5. Which author, in your opinion, deserves wider recognition?
About a dozen names spring to mind, but I’ll go to bat for Attila Bartis, a Hungarian writer whose novel The End (translated into English by Archipelago) soaked into my blood like mercury.

6. What is the biggest impediment to your writing life?
Social media. Before Underspin I hadn’t had Instagram for five years. Then I made one to market the book; the damage to my attention is insane. I look forward to deleting it soon.

7. What is one thing that surprised you during the writing of Underspin?
How capacious a novel can be. I read a lot during the years I was writing. At the beginning I had a pretty narrow, identifiable aesthetic range within Anglo-American fiction; by the end I was thinking and revising in ways unachievable a couple years before. Many books and events had worked their way in, even though I started with a clear vision (“Goon Squad for table tennis”). Some readers will probably find it hodge-podgey, but I always go back to James Salter’s simple advice: “Don’t save anything.”

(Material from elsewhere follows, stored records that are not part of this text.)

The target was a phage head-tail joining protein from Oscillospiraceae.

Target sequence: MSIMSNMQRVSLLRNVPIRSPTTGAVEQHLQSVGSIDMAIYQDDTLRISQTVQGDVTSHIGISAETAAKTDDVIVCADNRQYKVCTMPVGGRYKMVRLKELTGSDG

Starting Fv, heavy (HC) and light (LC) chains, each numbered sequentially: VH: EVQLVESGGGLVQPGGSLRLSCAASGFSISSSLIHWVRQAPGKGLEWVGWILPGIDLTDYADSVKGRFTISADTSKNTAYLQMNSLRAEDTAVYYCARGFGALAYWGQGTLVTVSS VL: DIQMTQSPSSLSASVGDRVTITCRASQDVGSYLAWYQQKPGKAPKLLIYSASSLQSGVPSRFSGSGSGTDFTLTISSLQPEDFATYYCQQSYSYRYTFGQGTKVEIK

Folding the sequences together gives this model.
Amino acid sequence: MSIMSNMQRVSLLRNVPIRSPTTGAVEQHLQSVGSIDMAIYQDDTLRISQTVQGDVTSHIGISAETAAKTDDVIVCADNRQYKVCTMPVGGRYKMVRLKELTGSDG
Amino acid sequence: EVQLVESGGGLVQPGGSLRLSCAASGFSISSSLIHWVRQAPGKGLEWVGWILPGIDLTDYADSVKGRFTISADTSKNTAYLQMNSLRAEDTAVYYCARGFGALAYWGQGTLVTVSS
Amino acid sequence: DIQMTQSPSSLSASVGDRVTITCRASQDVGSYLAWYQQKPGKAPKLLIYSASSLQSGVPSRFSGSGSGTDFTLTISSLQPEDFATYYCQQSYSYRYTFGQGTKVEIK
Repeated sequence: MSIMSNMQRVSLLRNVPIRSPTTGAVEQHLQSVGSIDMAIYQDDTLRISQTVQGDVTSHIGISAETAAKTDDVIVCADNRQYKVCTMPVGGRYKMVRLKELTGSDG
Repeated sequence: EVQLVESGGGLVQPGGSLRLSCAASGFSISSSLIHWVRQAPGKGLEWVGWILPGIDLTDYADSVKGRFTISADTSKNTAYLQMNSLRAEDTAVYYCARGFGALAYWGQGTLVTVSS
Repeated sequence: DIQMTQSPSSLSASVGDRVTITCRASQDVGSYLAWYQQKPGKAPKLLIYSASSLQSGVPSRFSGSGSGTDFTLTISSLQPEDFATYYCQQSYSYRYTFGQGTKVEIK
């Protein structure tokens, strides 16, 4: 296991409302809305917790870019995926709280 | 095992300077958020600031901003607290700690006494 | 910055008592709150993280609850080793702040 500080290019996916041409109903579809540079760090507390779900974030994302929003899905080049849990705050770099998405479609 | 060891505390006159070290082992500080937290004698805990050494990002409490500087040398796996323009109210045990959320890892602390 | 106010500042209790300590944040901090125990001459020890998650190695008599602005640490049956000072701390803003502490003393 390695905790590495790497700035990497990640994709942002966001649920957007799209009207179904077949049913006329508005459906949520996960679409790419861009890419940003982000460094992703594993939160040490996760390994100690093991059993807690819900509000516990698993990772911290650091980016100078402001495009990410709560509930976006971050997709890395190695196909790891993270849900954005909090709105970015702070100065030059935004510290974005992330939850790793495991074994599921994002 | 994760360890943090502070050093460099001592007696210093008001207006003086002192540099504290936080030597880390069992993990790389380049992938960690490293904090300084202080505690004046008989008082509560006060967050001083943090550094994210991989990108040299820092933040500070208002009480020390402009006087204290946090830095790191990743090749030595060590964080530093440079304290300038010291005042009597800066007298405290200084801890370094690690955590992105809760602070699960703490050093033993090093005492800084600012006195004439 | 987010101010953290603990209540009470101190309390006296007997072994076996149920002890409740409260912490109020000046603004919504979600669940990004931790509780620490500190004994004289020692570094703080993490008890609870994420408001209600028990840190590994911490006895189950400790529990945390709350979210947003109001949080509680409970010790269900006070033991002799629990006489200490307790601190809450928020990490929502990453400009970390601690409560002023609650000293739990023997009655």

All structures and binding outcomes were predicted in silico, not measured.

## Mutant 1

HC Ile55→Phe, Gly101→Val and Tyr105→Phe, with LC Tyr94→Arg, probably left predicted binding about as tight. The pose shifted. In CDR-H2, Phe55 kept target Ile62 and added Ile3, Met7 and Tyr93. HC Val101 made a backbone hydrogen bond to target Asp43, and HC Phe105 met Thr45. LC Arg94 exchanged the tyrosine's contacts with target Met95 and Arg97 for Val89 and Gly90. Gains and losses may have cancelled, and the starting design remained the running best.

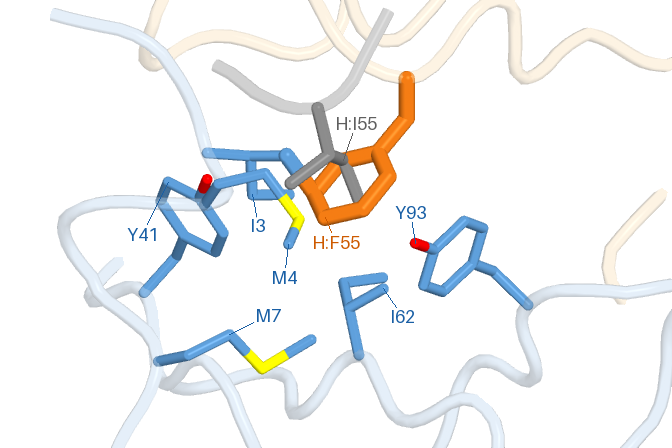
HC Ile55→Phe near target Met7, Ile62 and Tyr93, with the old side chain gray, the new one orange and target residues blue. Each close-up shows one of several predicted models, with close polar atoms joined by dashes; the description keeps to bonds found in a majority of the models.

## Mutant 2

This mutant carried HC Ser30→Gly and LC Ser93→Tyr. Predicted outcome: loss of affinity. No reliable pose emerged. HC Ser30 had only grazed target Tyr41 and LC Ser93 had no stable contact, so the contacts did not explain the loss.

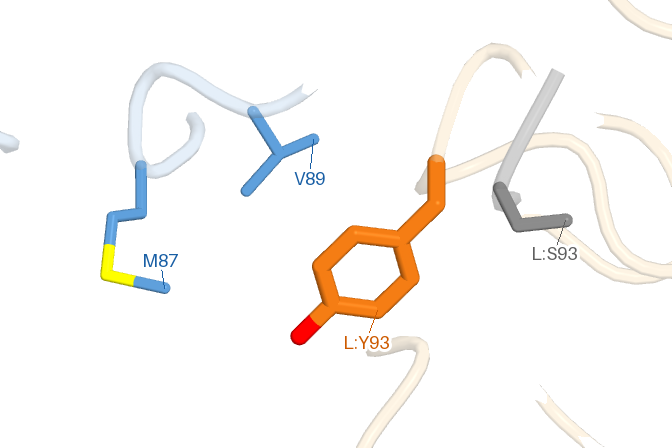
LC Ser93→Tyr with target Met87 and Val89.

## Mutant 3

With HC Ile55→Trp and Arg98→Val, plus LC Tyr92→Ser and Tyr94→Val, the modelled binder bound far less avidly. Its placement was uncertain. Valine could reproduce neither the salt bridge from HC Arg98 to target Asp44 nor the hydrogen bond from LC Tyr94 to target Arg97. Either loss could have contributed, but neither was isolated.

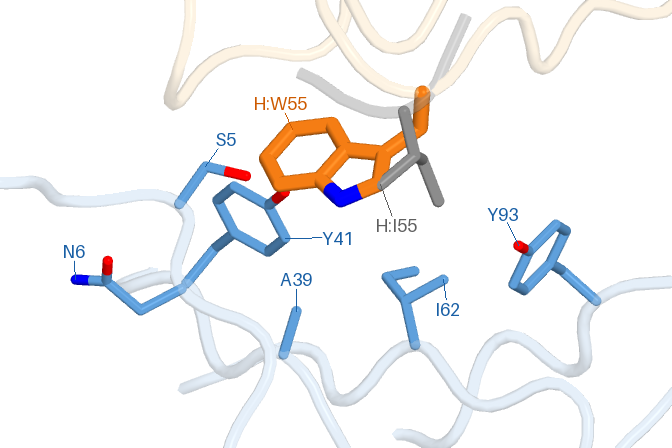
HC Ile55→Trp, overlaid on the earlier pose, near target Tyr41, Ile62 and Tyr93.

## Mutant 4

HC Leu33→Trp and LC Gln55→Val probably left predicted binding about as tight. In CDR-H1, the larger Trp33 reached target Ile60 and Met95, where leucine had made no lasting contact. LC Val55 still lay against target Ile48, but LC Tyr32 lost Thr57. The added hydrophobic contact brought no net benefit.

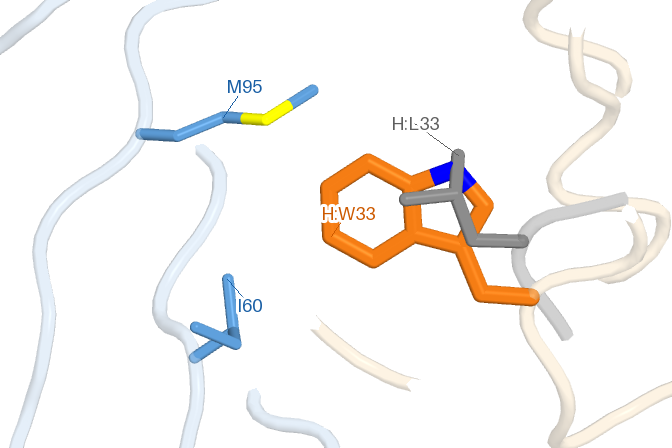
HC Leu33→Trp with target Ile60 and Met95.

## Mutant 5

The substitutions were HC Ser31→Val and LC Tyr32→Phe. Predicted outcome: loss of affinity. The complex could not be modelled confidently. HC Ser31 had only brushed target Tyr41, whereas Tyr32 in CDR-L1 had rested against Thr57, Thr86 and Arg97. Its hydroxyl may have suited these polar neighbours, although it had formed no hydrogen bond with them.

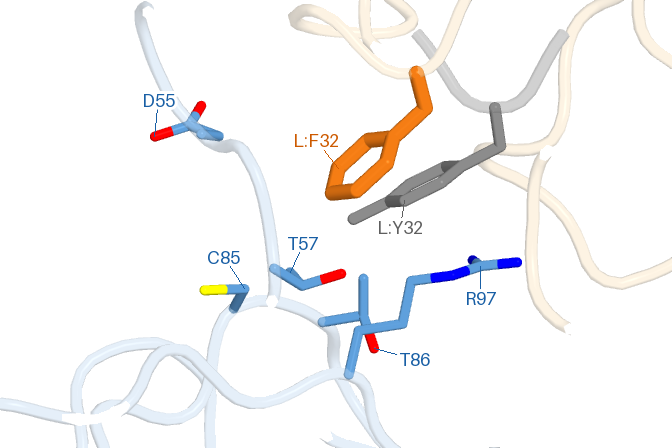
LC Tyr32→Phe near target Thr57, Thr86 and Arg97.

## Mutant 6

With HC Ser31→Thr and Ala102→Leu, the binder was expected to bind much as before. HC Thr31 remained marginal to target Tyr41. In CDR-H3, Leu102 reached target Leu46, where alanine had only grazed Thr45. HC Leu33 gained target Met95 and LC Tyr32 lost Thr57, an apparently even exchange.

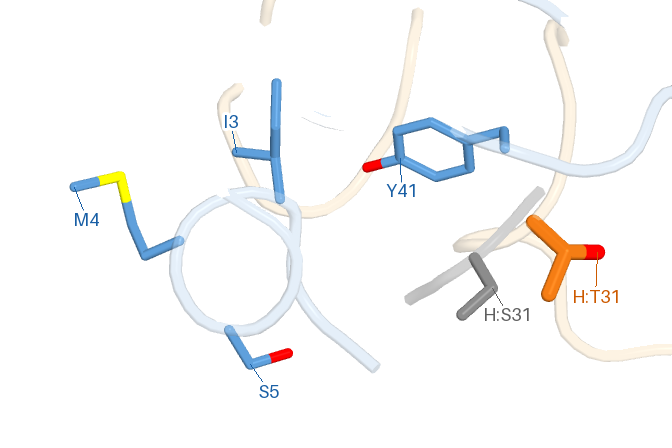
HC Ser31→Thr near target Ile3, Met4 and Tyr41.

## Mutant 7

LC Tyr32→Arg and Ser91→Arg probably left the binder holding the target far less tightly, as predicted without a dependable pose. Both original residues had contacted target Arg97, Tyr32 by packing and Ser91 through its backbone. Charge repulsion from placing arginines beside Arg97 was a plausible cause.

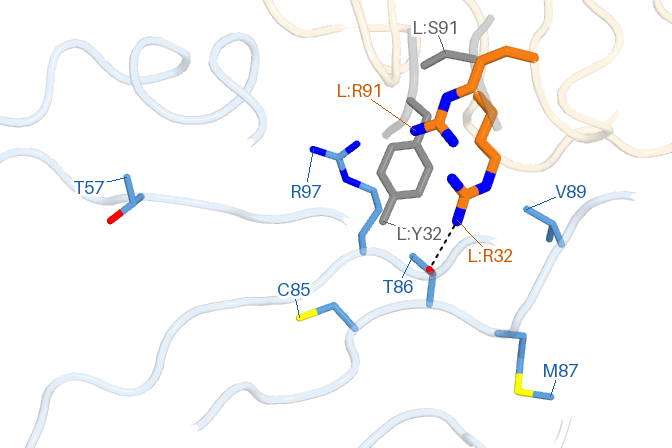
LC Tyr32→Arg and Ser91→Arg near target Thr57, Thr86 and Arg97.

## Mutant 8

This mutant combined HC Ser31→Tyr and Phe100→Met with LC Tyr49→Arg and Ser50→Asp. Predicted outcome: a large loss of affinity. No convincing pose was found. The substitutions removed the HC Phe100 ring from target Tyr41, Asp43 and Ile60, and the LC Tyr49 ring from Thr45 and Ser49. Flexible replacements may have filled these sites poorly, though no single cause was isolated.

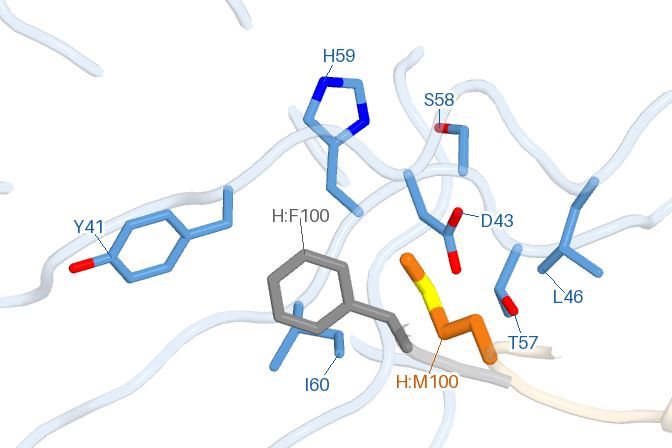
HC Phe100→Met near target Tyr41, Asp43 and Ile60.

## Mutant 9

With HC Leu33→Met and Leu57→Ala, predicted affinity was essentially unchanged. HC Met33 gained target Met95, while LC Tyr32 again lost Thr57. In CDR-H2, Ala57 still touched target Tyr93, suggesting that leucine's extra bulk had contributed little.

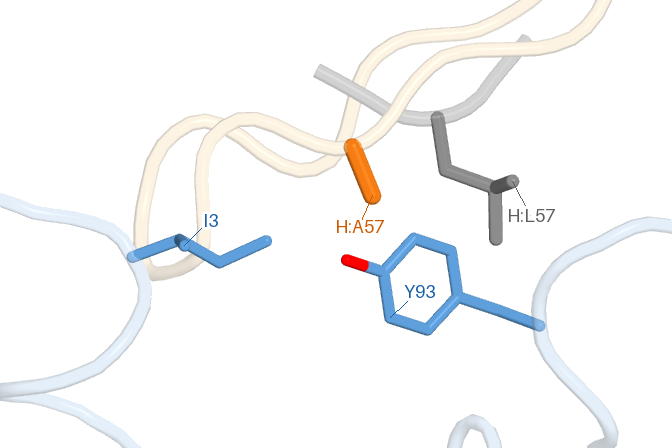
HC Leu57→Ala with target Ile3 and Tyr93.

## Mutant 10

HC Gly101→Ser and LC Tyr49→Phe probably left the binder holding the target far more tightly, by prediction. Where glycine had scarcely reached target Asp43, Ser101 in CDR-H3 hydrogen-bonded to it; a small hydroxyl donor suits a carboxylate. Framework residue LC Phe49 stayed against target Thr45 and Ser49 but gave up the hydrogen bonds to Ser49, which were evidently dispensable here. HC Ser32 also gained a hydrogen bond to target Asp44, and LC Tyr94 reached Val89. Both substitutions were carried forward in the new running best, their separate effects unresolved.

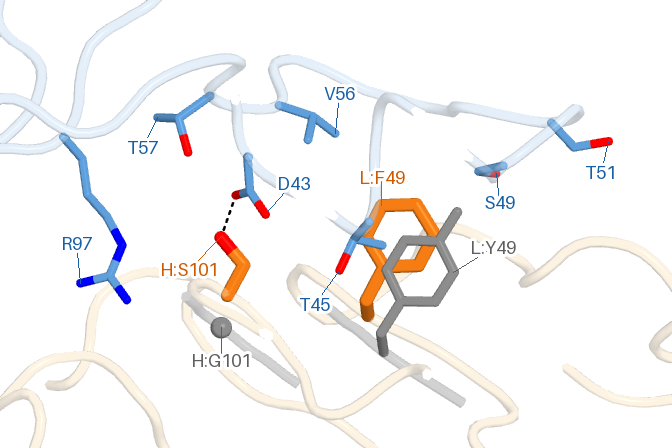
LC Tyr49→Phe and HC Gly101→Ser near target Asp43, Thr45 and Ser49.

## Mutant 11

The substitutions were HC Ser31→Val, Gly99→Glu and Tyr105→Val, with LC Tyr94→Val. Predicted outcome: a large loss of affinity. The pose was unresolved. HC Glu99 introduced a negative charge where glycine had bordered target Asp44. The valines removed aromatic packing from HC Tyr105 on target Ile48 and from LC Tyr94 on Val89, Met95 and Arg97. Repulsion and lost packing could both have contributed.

8. If you could go back in time and talk to the earlier you, before you started Underspin, what would you say?
I’m a fairly stubborn person, so I don’t know if anything I said could get through. Take fewer tequila shots at The Last Word, maybe. Strengthen your hip flexors earlier.

9. Outside of writing, what other forms of work were essential to the creation of Underspin?
Playing table tennis, lifting weights, and going on long walks without my phone.

10. What’s the best piece of writing advice you’ve ever heard?
When Rebecca Makkai visited Michigan, she said the hardest thing in writing a novel—whether that’s a scene, topic, structure, etc.—is probably its true subject, and you need to incorporate it deliberately into the book. That unlocked Underspin for me and has kept me sane through many drafting processes since.